» **What you should do**: For the records below, give the count of lines holding the word "minibinder" and nothing more.

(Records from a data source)
▬▬▬▬▬▬▬▬▬▬

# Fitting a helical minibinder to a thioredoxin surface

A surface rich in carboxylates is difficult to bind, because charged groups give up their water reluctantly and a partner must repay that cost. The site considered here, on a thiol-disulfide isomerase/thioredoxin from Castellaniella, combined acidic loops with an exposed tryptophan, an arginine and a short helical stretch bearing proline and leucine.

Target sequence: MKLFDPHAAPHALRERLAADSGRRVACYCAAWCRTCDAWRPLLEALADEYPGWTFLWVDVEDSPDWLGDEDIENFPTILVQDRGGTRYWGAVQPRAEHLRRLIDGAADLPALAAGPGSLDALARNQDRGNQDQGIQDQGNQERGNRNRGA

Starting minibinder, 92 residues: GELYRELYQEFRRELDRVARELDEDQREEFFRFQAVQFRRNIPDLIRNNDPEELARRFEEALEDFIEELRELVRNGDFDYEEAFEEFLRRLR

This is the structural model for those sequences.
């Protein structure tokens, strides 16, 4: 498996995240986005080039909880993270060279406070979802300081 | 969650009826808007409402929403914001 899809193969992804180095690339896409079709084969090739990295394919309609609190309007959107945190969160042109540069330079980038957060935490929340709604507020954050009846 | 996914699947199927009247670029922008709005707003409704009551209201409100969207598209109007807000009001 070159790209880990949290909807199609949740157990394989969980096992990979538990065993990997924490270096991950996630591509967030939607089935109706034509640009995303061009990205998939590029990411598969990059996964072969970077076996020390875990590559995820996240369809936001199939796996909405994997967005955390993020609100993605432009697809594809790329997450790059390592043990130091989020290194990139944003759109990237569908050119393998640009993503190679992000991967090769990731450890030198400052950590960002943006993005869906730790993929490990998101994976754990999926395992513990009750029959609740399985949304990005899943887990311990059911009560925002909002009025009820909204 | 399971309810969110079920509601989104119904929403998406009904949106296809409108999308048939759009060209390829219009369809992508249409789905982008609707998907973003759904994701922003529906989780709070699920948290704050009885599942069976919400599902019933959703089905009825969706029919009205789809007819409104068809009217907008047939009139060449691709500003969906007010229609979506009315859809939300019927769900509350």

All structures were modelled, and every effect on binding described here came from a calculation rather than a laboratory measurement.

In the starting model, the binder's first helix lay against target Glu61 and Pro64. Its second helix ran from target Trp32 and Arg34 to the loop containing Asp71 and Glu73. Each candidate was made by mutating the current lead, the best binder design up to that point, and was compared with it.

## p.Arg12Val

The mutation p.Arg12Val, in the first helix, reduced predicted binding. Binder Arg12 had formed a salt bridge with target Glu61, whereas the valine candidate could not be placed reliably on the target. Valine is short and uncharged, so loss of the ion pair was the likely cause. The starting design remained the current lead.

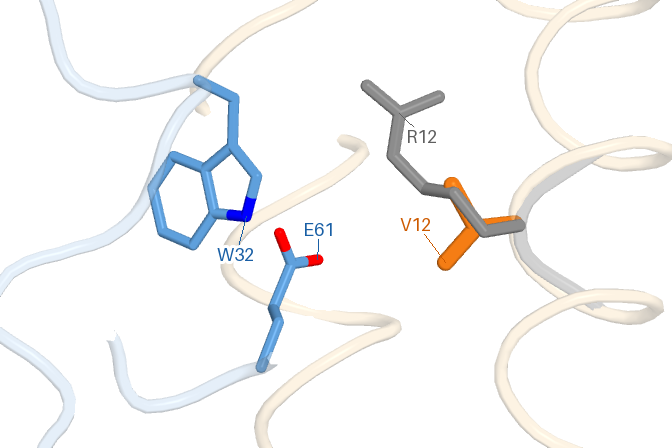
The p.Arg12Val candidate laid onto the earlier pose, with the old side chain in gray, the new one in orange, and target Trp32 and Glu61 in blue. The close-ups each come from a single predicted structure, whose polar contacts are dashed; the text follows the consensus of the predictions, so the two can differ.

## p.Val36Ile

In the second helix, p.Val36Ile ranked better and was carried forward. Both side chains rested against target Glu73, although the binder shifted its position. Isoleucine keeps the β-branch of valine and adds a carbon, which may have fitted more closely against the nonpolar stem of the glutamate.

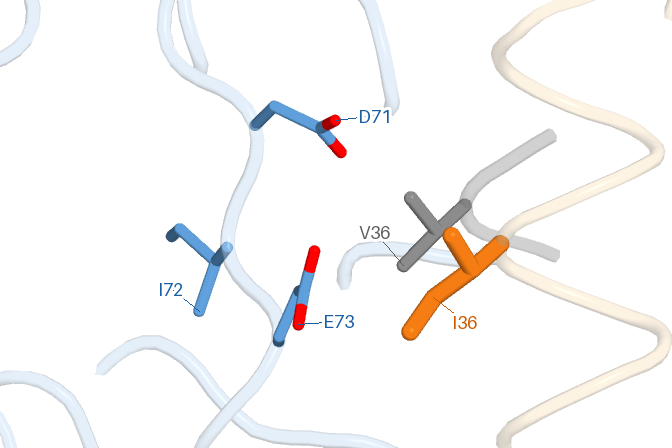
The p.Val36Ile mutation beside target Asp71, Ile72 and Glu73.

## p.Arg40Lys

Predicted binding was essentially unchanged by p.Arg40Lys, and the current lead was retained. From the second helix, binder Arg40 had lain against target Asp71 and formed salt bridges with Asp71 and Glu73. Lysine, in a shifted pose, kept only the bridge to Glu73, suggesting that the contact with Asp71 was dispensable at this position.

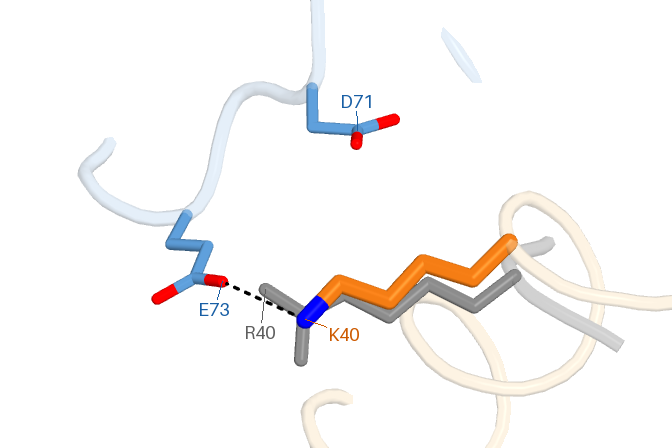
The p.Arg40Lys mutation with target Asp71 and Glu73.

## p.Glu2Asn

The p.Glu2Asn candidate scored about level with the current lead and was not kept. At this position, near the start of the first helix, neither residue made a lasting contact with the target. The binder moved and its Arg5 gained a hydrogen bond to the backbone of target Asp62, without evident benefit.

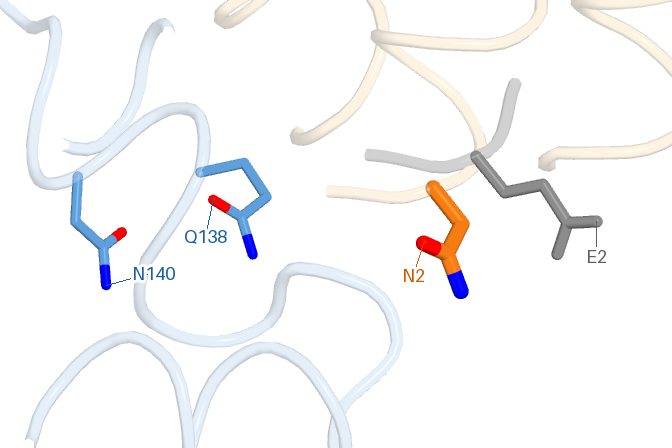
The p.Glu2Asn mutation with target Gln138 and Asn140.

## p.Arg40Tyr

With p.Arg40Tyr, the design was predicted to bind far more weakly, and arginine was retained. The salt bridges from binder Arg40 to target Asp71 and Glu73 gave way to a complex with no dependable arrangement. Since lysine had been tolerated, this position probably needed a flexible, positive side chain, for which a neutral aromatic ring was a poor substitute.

▬▬▬▬▬▬▬▬▬▬

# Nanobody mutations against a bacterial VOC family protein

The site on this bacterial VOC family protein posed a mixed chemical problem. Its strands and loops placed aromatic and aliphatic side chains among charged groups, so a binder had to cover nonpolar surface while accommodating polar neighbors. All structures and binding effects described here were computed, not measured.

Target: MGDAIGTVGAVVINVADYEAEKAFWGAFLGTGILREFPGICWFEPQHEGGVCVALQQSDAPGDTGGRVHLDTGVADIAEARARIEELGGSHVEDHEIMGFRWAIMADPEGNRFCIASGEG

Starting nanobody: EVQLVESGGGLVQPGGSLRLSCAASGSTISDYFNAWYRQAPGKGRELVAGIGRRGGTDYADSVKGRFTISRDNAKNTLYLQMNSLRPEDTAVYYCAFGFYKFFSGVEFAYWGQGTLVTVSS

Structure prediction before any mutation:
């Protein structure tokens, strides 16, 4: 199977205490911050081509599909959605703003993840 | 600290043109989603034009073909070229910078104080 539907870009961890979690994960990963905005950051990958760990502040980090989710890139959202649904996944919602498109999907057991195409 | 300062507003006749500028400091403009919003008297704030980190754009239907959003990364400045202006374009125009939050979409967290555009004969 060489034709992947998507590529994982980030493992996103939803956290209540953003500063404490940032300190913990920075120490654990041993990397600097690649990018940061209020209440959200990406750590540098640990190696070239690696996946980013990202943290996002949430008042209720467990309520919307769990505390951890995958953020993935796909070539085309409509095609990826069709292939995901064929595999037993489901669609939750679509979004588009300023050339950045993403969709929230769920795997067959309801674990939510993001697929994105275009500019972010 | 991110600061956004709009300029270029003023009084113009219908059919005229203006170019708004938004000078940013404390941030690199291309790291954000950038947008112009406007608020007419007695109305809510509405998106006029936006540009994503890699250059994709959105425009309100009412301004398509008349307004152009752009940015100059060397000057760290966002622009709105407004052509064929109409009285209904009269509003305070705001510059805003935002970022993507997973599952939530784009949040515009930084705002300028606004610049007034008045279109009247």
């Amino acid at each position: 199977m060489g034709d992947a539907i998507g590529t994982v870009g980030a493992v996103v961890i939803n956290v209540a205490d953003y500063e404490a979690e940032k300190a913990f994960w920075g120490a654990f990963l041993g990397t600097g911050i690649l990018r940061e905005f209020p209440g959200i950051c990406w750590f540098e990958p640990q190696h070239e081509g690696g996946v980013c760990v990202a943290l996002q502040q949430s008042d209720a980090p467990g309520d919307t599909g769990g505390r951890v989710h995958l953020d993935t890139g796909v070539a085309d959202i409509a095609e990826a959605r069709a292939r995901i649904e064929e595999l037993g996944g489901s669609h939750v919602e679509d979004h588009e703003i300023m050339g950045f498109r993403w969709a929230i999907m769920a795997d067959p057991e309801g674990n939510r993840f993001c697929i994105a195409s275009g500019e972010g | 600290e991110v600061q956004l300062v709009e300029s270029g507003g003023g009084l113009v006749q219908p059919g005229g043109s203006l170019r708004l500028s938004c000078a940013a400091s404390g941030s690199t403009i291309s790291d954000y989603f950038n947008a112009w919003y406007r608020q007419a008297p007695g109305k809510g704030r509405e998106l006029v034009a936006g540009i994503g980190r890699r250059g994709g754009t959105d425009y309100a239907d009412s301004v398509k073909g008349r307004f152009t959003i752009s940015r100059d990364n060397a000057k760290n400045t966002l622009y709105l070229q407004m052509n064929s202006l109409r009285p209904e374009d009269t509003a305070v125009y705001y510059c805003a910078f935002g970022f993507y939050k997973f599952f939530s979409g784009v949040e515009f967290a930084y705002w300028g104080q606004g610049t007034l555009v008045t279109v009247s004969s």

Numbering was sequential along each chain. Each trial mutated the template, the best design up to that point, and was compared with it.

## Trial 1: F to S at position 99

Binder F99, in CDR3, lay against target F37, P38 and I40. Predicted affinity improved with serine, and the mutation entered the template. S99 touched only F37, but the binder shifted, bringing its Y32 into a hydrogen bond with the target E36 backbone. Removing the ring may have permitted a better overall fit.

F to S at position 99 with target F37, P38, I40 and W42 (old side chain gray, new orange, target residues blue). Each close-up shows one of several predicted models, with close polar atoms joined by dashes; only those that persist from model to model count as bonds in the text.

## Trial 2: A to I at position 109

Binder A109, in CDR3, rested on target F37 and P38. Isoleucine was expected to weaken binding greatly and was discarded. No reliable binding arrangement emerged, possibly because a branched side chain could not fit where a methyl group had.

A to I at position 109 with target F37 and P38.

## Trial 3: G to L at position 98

▬▬▬▬▬▬▬▬▬▬

» **Answer area**: 2